Could you give back exactly the lines below from the one with "Design 4. H:L52I" through the one with "Design 7. H:V105L", without a single picture?

Given records: Begin

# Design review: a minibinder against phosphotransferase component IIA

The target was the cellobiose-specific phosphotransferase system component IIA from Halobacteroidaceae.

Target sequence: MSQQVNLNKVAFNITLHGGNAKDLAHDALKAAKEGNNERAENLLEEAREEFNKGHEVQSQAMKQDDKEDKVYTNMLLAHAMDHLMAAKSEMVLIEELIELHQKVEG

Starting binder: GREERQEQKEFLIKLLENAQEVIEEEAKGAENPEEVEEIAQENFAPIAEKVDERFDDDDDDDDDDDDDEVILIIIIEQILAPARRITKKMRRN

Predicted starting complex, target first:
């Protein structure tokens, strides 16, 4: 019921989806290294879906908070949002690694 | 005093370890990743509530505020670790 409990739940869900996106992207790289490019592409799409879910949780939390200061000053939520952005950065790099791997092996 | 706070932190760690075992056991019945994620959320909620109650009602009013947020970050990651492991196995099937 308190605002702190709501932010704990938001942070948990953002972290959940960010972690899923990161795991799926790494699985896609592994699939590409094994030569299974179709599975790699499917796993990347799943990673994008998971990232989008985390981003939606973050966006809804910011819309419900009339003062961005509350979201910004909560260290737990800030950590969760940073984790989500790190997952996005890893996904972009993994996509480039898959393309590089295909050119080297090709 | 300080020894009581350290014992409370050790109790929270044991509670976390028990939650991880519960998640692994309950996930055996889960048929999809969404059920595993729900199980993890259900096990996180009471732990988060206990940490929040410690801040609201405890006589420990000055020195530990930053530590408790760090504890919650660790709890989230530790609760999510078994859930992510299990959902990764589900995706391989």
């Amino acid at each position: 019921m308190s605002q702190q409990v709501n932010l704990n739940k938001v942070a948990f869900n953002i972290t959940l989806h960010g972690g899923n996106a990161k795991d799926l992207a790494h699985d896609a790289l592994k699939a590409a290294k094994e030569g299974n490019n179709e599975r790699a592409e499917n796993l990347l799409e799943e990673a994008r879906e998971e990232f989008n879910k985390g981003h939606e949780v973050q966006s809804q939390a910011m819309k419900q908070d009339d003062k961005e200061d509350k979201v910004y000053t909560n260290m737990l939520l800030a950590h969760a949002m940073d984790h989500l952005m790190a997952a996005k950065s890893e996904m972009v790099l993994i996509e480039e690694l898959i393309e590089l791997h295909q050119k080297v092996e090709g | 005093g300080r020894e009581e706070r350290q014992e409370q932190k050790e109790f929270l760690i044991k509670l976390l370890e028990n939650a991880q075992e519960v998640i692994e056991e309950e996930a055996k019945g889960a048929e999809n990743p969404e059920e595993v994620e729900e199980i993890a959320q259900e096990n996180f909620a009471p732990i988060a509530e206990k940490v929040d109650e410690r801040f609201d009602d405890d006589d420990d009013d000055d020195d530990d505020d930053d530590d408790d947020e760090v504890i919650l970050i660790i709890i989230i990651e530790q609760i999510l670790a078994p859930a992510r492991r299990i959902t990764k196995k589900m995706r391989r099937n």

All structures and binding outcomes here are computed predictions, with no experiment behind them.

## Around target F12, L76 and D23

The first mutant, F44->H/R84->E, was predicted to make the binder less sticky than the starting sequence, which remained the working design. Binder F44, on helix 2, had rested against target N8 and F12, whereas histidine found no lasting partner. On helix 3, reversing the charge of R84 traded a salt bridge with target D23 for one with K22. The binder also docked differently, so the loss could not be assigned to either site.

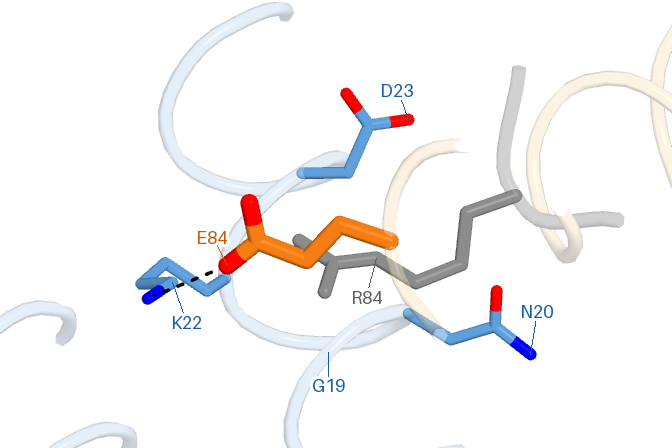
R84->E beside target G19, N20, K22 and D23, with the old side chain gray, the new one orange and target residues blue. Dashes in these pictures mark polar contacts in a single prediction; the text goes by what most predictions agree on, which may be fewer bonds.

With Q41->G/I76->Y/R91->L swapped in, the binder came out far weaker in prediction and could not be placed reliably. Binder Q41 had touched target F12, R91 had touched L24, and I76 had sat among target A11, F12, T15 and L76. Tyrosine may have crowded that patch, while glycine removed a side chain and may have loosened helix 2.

Given records: End
Given records: Begin

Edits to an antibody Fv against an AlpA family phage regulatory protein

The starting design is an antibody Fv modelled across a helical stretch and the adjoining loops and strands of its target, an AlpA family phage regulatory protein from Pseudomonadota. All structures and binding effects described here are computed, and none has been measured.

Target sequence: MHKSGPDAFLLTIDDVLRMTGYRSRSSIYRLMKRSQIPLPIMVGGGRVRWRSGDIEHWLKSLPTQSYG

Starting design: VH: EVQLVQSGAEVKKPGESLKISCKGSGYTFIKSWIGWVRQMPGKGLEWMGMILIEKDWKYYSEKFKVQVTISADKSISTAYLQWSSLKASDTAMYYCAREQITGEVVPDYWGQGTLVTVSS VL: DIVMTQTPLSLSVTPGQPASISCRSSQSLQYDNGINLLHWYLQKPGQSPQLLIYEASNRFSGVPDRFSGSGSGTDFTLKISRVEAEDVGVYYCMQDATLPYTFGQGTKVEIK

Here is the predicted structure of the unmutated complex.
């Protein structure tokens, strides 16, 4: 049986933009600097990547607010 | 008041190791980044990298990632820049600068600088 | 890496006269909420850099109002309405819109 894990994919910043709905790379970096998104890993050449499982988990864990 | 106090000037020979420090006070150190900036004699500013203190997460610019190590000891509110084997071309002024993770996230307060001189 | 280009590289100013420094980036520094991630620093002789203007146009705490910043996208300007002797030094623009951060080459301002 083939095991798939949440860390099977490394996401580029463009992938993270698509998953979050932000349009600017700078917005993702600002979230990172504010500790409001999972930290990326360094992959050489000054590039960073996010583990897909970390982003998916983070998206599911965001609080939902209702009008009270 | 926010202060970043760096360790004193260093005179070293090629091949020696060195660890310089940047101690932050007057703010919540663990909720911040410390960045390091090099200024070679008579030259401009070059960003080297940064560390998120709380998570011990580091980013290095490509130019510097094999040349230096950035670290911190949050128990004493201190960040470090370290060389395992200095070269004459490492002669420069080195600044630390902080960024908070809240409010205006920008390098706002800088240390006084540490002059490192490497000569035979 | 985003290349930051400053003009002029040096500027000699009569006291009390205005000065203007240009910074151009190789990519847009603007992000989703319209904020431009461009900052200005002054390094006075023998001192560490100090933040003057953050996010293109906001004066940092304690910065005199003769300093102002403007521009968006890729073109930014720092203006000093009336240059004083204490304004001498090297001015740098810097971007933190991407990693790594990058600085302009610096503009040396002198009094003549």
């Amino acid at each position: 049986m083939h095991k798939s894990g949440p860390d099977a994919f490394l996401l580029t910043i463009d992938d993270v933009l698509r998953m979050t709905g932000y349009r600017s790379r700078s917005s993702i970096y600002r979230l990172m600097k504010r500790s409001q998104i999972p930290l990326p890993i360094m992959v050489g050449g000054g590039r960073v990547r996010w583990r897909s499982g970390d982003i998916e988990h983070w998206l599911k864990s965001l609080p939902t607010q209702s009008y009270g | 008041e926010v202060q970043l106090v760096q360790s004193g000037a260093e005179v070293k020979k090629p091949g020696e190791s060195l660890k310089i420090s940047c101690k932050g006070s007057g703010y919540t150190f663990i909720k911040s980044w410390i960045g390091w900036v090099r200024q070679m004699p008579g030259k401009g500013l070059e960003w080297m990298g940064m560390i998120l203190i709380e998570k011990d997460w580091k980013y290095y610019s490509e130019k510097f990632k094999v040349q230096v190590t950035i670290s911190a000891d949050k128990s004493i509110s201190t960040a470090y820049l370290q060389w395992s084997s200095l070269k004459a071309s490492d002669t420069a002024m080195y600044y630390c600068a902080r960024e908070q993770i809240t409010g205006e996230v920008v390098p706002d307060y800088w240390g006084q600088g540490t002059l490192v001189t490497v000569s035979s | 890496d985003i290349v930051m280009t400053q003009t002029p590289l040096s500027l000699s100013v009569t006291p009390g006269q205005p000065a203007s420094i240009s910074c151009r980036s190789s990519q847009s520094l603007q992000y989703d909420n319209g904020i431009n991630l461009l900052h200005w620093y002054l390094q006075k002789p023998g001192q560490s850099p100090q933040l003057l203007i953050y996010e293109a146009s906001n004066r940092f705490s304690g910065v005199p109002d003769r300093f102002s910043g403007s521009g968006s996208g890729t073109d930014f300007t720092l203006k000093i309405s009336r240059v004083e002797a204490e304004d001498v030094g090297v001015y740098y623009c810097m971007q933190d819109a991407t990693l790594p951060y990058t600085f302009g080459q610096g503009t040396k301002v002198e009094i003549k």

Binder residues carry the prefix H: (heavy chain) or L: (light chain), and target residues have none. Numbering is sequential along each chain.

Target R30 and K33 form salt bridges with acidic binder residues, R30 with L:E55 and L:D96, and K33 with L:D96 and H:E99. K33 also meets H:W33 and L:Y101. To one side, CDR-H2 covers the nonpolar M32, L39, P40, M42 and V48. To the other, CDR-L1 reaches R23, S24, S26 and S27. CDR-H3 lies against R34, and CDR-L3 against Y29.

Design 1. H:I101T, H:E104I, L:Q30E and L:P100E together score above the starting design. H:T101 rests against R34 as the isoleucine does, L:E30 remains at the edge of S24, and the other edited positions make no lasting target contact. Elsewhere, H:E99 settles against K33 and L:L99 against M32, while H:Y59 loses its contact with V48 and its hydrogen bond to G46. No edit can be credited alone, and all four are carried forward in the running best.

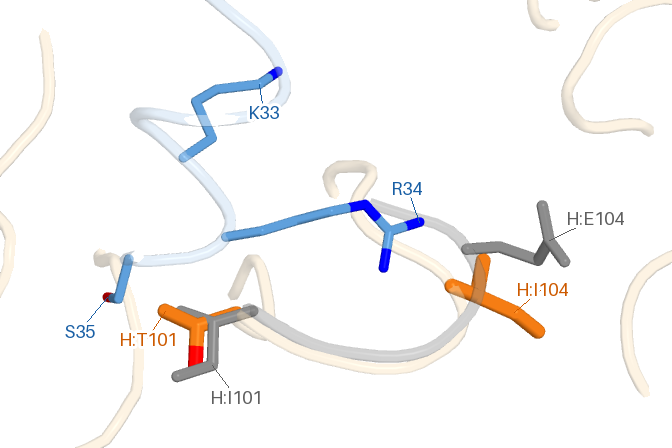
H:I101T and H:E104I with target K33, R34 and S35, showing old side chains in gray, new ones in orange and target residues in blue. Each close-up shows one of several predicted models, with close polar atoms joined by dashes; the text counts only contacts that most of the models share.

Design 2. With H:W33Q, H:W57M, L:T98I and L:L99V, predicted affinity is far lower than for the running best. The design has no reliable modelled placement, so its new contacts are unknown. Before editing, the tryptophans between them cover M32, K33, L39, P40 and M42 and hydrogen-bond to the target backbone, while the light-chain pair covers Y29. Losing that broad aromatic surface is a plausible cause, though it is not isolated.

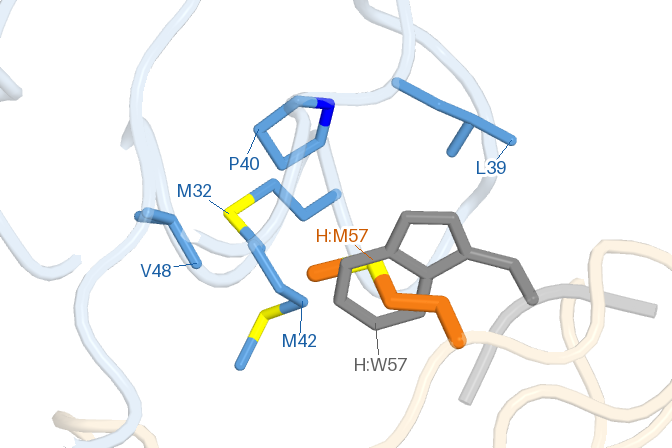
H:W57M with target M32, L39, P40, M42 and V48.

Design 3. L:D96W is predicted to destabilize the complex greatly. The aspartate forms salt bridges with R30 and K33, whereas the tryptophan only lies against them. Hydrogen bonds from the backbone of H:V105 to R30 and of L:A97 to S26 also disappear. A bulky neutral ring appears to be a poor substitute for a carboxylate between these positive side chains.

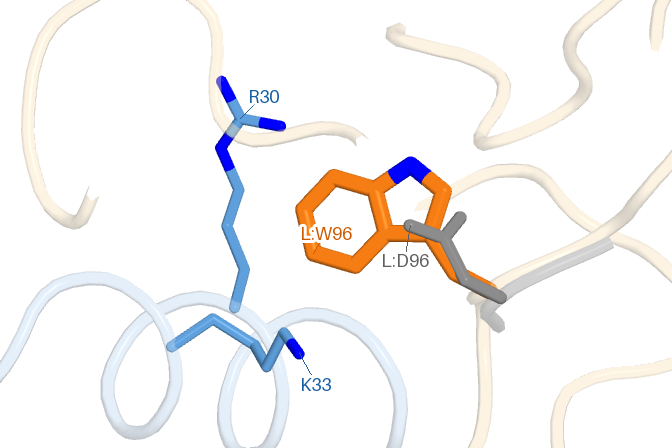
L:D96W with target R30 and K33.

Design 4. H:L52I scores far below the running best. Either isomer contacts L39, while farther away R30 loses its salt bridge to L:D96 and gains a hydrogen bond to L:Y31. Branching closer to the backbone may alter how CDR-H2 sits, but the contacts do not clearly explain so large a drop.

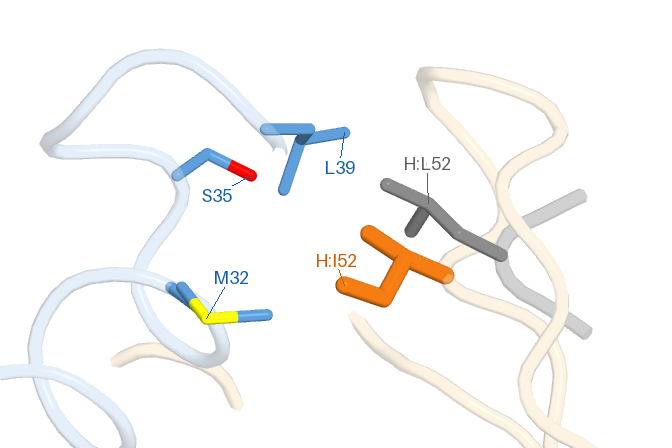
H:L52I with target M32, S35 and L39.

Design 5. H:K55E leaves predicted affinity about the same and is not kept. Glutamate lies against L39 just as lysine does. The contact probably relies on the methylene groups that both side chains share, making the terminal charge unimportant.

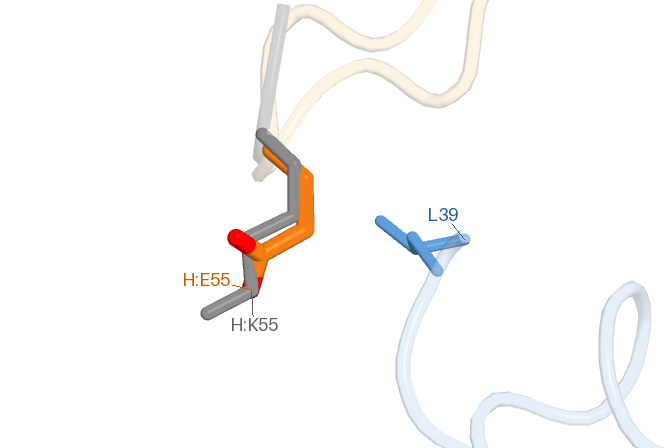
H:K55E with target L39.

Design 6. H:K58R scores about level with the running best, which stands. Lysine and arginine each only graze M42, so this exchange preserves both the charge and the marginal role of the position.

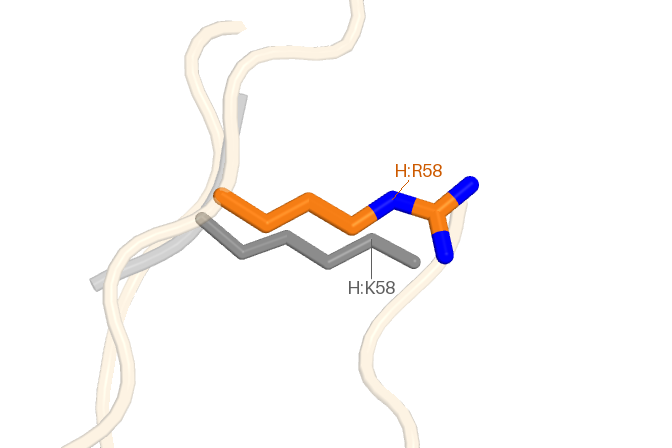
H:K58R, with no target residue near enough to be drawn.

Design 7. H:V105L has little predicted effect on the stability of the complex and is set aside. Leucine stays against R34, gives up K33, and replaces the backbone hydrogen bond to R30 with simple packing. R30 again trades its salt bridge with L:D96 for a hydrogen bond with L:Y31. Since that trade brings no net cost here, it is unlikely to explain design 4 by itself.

Given records: End

Expected output
Design 4. H:L52I scores far below the running best. Either isomer contacts L39, while farther away R30 loses its salt bridge to L:D96 and gains a hydrogen bond to L:Y31. Branching closer to the backbone may alter how CDR-H2 sits, but the contacts do not clearly explain so large a drop.

H:L52I with target M32, S35 and L39.

Design 5. H:K55E leaves predicted affinity about the same and is not kept. Glutamate lies against L39 just as lysine does. The contact probably relies on the methylene groups that both side chains share, making the terminal charge unimportant.

H:K55E with target L39.

Design 6. H:K58R scores about level with the running best, which stands. Lysine and arginine each only graze M42, so this exchange preserves both the charge and the marginal role of the position.

H:K58R, with no target residue near enough to be drawn.

Design 7. H:V105L has little predicted effect on the stability of the complex and is set aside. Leucine stays against R34, gives up K33, and replaces the backbone hydrogen bond to R30 with simple packing. R30 again trades its salt bridge with L:D96 for a hydrogen bond with L:Y31. Since that trade brings no net cost here, it is unlikely to explain design 4 by itself.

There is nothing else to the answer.